After Jeremy Corbyn mooted an earnings cap, YouGov found a 13-point lead for those who think a maximum salary is a bad idea.

You can talk about inequality all you like and people will nod and agree and feel hard-done-by and in need of some more cash, but making popular policy off the back of that sentiment is tough.

It is easier to sell tax rises to fund public services – YouGov found majority support for raising income tax or national insurance to help the NHS in January – than tax rises on the better-off simply for being better-off. Perhaps because everyone hopes one day to be better-off and not “punished” for it.

Just ask Ed Miliband. The former Labour leader’s manifesto and philosophy focused on fixing inequality. Polling suggested his mansion tax proposal was fairly popular, but it turned out the electorate – generally unlikely to own a mansion – didn’t like the idea of it in the end.

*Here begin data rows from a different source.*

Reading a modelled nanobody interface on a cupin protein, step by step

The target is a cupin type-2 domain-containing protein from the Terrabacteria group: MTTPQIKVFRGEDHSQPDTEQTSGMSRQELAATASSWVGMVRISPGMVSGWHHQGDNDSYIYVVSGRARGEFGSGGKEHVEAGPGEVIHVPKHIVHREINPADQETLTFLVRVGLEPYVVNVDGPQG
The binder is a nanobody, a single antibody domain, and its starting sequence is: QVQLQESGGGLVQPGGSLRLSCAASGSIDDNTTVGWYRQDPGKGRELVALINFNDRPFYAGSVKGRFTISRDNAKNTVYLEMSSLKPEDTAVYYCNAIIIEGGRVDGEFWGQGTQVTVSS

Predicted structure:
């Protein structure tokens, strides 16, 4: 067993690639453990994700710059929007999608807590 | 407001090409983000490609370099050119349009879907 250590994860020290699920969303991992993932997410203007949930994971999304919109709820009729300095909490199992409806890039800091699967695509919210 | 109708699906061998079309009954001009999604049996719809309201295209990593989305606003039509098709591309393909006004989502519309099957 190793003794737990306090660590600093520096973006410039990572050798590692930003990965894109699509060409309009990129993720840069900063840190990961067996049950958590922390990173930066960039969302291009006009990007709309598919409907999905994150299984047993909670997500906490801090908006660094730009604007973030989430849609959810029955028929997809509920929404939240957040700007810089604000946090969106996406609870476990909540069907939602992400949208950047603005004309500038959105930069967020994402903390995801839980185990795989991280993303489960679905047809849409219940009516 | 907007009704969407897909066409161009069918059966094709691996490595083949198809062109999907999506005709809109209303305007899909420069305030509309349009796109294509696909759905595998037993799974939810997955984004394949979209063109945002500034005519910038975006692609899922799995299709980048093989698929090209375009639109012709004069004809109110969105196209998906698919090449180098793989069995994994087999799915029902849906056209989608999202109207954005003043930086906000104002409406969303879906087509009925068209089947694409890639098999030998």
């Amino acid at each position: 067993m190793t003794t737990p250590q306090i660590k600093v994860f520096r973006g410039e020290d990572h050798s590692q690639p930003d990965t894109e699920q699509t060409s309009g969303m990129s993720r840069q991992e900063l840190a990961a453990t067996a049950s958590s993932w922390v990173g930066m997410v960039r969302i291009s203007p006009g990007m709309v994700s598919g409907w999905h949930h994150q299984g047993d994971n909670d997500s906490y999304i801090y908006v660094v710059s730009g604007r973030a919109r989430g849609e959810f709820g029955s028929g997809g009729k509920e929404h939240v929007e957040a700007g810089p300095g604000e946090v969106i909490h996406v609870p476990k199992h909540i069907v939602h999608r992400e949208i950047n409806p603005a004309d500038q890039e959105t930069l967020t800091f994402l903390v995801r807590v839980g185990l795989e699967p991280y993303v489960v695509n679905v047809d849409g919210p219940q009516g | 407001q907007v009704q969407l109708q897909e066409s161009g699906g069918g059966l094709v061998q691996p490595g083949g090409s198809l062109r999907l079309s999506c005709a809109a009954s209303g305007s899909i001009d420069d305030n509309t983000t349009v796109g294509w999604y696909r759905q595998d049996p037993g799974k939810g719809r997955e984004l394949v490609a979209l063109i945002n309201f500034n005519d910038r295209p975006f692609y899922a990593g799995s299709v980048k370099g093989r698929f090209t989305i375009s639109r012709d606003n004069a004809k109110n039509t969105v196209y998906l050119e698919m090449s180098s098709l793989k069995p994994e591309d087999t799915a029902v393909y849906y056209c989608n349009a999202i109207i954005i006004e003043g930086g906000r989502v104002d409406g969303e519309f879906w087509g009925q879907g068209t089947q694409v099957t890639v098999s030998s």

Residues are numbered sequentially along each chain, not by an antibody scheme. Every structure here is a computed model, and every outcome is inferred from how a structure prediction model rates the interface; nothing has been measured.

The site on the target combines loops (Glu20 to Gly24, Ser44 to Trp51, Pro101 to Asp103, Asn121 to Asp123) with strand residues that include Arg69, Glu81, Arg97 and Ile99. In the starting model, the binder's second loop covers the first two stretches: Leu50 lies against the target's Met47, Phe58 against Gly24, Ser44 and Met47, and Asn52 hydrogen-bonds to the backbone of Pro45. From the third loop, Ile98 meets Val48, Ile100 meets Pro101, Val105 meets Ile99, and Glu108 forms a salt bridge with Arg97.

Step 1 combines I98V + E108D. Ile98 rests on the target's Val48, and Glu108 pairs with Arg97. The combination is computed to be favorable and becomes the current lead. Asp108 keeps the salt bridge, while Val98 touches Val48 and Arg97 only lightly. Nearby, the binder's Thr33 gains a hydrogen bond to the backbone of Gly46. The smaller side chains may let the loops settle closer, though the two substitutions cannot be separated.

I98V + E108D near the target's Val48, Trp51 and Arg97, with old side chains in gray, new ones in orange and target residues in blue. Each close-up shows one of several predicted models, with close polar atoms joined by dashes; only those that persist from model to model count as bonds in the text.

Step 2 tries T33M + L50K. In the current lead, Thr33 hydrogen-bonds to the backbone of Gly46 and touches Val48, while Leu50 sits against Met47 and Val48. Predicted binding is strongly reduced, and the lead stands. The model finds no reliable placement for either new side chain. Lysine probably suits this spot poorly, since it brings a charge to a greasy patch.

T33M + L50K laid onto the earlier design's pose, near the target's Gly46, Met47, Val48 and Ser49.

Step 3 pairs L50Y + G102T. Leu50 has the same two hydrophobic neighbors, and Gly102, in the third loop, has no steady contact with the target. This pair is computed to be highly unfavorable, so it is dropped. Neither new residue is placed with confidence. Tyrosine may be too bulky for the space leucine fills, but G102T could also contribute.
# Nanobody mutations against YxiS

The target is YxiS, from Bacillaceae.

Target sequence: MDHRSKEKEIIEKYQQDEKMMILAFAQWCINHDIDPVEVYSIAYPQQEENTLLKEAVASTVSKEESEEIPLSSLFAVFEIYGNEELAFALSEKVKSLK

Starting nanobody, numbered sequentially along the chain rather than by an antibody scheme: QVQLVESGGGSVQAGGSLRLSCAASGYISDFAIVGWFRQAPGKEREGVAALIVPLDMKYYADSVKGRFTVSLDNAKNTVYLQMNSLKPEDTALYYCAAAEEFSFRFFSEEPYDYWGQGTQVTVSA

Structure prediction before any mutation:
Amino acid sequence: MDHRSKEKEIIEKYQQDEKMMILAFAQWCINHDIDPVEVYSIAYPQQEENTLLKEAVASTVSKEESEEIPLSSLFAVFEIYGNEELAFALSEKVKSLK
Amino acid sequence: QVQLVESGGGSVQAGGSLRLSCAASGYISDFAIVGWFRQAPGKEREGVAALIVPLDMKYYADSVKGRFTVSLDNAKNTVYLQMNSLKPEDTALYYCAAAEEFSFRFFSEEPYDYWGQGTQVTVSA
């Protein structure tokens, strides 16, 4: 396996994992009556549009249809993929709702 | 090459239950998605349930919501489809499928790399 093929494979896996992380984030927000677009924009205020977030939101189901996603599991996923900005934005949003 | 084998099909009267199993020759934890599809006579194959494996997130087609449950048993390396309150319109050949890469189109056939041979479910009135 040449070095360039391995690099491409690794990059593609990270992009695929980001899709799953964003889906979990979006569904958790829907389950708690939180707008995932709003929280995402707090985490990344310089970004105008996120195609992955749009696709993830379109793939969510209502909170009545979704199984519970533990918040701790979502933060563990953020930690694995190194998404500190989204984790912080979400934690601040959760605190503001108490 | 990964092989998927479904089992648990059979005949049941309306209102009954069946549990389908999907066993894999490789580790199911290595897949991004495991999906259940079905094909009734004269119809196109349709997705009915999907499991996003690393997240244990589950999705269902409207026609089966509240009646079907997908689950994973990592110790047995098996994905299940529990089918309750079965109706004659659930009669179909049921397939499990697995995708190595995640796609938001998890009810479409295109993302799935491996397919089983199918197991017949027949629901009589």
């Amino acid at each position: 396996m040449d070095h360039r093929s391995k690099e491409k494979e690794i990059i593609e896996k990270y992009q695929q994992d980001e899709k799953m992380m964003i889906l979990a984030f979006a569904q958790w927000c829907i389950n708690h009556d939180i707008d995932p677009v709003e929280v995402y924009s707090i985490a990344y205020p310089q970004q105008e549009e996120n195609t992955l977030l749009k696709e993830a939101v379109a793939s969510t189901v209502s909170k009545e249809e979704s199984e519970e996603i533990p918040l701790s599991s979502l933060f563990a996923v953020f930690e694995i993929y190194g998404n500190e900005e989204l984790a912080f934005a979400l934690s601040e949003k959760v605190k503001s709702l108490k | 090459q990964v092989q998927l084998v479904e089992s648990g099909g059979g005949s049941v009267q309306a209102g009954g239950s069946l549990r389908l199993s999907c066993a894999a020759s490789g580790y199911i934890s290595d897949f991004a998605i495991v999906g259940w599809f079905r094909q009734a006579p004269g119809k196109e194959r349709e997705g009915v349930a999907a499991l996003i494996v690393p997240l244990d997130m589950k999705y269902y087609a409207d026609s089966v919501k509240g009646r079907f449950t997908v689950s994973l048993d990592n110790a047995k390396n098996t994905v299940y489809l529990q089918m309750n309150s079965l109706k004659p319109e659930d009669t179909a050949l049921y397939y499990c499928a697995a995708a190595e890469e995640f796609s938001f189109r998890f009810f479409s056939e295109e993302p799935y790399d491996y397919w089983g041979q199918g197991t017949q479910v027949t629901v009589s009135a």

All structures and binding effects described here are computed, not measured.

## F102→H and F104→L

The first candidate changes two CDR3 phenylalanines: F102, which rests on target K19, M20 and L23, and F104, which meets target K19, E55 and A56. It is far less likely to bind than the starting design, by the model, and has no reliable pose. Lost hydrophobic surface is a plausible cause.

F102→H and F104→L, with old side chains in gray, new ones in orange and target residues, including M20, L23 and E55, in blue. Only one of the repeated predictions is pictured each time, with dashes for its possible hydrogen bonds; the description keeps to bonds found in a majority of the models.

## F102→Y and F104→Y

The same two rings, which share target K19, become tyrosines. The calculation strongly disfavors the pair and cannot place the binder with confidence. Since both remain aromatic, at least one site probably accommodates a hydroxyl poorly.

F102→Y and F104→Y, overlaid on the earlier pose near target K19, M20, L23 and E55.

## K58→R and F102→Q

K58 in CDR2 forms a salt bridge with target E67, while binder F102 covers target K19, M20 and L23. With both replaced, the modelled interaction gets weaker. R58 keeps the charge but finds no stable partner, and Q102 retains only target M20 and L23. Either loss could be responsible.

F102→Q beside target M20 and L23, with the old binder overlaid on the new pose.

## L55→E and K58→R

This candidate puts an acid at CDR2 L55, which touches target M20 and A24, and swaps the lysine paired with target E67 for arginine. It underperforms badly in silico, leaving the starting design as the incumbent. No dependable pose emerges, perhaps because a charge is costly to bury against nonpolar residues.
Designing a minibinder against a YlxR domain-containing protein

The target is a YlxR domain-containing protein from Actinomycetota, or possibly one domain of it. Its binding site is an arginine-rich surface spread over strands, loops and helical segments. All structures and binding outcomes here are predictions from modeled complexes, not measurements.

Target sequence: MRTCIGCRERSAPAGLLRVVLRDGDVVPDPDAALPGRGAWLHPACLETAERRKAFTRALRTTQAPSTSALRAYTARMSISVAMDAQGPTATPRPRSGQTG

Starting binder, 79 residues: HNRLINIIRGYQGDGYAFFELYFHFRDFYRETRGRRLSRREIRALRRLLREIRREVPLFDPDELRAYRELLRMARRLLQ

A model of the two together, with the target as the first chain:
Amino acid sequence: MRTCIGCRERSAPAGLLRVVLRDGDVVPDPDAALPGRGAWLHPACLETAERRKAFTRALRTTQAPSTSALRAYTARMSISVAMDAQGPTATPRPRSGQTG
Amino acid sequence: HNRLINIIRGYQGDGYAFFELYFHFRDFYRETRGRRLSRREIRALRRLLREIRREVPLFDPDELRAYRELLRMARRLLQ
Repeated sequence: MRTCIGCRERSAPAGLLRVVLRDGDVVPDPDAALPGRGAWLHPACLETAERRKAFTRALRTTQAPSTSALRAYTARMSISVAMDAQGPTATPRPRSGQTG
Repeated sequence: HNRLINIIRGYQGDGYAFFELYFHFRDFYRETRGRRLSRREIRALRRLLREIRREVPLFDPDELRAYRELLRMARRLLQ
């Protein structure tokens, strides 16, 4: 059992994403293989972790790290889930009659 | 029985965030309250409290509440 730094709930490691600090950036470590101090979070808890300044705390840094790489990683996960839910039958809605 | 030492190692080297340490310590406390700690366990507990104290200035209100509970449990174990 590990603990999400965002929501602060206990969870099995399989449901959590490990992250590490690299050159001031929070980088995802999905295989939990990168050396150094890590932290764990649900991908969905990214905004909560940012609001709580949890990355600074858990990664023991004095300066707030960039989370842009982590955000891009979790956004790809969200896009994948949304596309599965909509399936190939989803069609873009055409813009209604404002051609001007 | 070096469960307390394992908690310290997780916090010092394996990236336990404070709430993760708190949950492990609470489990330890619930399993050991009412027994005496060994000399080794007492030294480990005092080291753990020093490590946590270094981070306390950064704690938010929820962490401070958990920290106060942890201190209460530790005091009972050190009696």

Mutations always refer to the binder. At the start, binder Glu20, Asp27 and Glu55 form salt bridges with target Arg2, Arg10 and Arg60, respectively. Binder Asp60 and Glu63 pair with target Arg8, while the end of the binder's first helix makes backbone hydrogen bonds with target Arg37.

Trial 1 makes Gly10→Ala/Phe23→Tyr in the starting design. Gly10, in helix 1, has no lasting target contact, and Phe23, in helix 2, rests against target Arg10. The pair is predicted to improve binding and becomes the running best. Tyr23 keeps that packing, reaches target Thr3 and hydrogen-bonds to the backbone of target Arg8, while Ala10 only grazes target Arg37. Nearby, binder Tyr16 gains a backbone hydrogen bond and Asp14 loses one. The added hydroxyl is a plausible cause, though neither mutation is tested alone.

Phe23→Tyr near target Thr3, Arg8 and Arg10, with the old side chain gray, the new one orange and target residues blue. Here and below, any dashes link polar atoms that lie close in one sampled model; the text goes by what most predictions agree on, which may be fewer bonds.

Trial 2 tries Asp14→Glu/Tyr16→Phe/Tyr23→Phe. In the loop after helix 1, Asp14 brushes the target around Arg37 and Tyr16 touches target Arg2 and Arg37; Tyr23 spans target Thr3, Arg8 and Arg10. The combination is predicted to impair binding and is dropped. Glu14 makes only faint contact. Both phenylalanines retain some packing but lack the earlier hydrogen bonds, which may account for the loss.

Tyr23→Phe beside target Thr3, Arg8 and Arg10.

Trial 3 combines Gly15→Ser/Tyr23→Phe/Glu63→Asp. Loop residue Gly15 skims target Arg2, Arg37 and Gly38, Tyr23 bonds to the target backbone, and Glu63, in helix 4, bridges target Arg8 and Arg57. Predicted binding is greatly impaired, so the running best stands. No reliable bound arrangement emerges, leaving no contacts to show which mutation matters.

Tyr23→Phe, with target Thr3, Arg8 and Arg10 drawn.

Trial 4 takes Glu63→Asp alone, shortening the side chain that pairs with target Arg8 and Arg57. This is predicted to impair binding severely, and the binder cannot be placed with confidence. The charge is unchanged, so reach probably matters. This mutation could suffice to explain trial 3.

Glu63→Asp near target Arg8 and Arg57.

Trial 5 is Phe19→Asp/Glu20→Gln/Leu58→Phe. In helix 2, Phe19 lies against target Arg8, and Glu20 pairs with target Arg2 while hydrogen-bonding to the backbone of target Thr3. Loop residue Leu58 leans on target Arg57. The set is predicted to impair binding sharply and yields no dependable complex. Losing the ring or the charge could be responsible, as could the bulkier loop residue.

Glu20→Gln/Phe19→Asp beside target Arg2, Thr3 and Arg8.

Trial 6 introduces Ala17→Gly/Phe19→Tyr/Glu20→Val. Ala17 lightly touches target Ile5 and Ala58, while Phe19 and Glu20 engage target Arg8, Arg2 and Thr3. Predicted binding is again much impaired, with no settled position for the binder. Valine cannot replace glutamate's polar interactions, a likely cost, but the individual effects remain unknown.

This rejection was what led to constant cries of “aspiration” from wannabe Labour leaders in 2015.

McDonnell is right in his opinion that voters see £70k as well-off, but wrong for trying to eke a tax rise out of it. Labour will benefit far more from their positive policies to help the lower-paid – such as their £10 minimum wage and universal free school meals, which are popular – than making arbitrary rules about how much their voters are allowed to earn.